01:07:09 Laurence Kirmayer, Dr.: Here is some recent work form colleagues here” Neumann, A., Jolicoeur-Martineau, A., Szekely, E., Sallis, H. M., ODonnel, K., Greenwood, C. M., … & Tiemeier, H. (2020). Combined polygenic risk scores of different psychiatric traits predict general and specific psychopathology in childhood. medRxiv.
01:10:58 Constance A. Cummings: Power, R., Steinberg, S., Bjornsdottir, G. et al. Polygenic risk scores for schizophrenia and bipolar disorder predict creativity. Nat Neurosci 18, 953–955 (2015). https://doi.org/10.1038/nn.4040
01:14:49 Guillaume Dumas: On PRS and ethnic diversity: https://www.nature.com/articles/s41467-019-11112-0
01:21:22 Shinobu Kitayama: I am sorry I have to go. The discussion was fascinating.

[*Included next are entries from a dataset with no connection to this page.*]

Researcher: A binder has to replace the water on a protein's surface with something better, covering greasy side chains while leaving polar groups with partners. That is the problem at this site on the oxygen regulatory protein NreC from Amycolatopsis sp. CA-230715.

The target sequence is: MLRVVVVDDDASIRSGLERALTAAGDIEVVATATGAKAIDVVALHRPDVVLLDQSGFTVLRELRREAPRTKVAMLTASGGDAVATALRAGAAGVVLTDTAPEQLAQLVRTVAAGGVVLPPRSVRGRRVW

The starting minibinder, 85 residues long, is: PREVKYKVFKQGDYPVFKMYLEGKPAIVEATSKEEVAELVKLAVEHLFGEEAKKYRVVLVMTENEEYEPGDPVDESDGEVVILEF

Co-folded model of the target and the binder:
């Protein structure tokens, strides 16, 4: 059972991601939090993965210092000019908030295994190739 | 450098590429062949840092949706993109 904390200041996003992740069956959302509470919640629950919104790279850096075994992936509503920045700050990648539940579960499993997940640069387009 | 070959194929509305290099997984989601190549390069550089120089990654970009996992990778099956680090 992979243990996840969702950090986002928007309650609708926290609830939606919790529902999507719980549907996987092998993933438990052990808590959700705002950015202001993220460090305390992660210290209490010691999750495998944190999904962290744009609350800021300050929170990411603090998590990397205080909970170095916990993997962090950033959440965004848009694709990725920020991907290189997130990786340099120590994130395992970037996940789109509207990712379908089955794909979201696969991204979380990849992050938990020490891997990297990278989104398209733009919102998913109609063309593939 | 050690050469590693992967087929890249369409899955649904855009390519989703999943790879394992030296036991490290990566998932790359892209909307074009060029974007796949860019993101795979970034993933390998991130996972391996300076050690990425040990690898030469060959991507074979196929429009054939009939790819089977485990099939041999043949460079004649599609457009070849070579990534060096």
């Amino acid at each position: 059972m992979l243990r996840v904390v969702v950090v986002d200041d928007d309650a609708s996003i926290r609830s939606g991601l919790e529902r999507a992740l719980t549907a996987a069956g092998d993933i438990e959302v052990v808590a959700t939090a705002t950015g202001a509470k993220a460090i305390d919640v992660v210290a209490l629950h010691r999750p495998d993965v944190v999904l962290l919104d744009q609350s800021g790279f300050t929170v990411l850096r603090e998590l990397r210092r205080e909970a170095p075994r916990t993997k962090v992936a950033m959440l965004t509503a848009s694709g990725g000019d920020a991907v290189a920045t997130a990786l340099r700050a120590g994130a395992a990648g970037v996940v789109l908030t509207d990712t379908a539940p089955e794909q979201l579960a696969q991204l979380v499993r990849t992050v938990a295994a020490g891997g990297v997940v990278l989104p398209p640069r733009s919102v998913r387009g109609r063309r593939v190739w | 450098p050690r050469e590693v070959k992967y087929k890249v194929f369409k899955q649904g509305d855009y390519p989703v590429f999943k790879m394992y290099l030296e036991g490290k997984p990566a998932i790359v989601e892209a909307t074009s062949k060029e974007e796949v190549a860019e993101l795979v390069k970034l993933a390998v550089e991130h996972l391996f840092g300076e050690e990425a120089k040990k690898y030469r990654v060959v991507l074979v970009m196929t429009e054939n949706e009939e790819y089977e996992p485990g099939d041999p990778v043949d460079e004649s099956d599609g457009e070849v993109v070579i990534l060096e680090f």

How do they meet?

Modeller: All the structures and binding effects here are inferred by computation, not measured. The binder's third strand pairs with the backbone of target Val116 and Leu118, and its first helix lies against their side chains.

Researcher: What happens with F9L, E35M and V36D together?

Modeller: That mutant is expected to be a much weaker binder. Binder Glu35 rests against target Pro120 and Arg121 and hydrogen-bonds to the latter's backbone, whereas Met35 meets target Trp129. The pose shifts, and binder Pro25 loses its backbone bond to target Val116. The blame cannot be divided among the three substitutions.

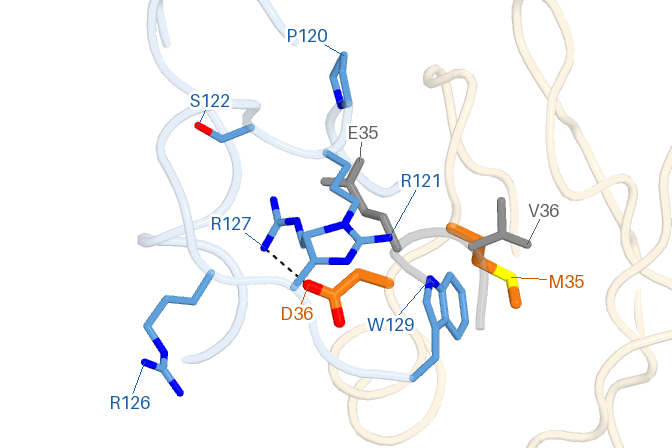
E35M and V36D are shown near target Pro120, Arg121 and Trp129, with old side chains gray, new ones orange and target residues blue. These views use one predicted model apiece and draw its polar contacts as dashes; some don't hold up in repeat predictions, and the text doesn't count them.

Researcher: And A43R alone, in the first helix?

Thank you so much, Guillaume!
01:25:33 Dietrich Stout (he/him): I’m afraid I’m going to have to make my way home now as well. Sorry to leave my “moderating” role early but clearly the discussion is moderating itself. Sorry to miss out on the rest!
01:32:34 Constance A. Cummings: https://profiles.ucsf.edu/esteban.burchard
01:34:52 Constance A. Cummings: https://psychology.northwestern.edu/people/faculty/core/profiles/edith-chen.html
01:34:54 Sally Bernardina Seraphin: Thank you @Marjorie. Do you have a reference I can follow up on to learn more?
01:35:22 Daniel Lende: I really like Jeff’s point that we need to start to compare across “meaningful groups”. Exciting! And then to look at individuals, activities, and more…
01:36:41 Greg D: I couldn’t agree more Laurence. To me it’s developmental dynamics not ethnic membership that is generalizable.
01:39:29 Greg D: Thanks, Guillaume!
01:39:47 Jeffrey Snodgrass: Merci Guillaume!
01:40:10 Sally Bernardina Seraphin: Thanks Guillaume!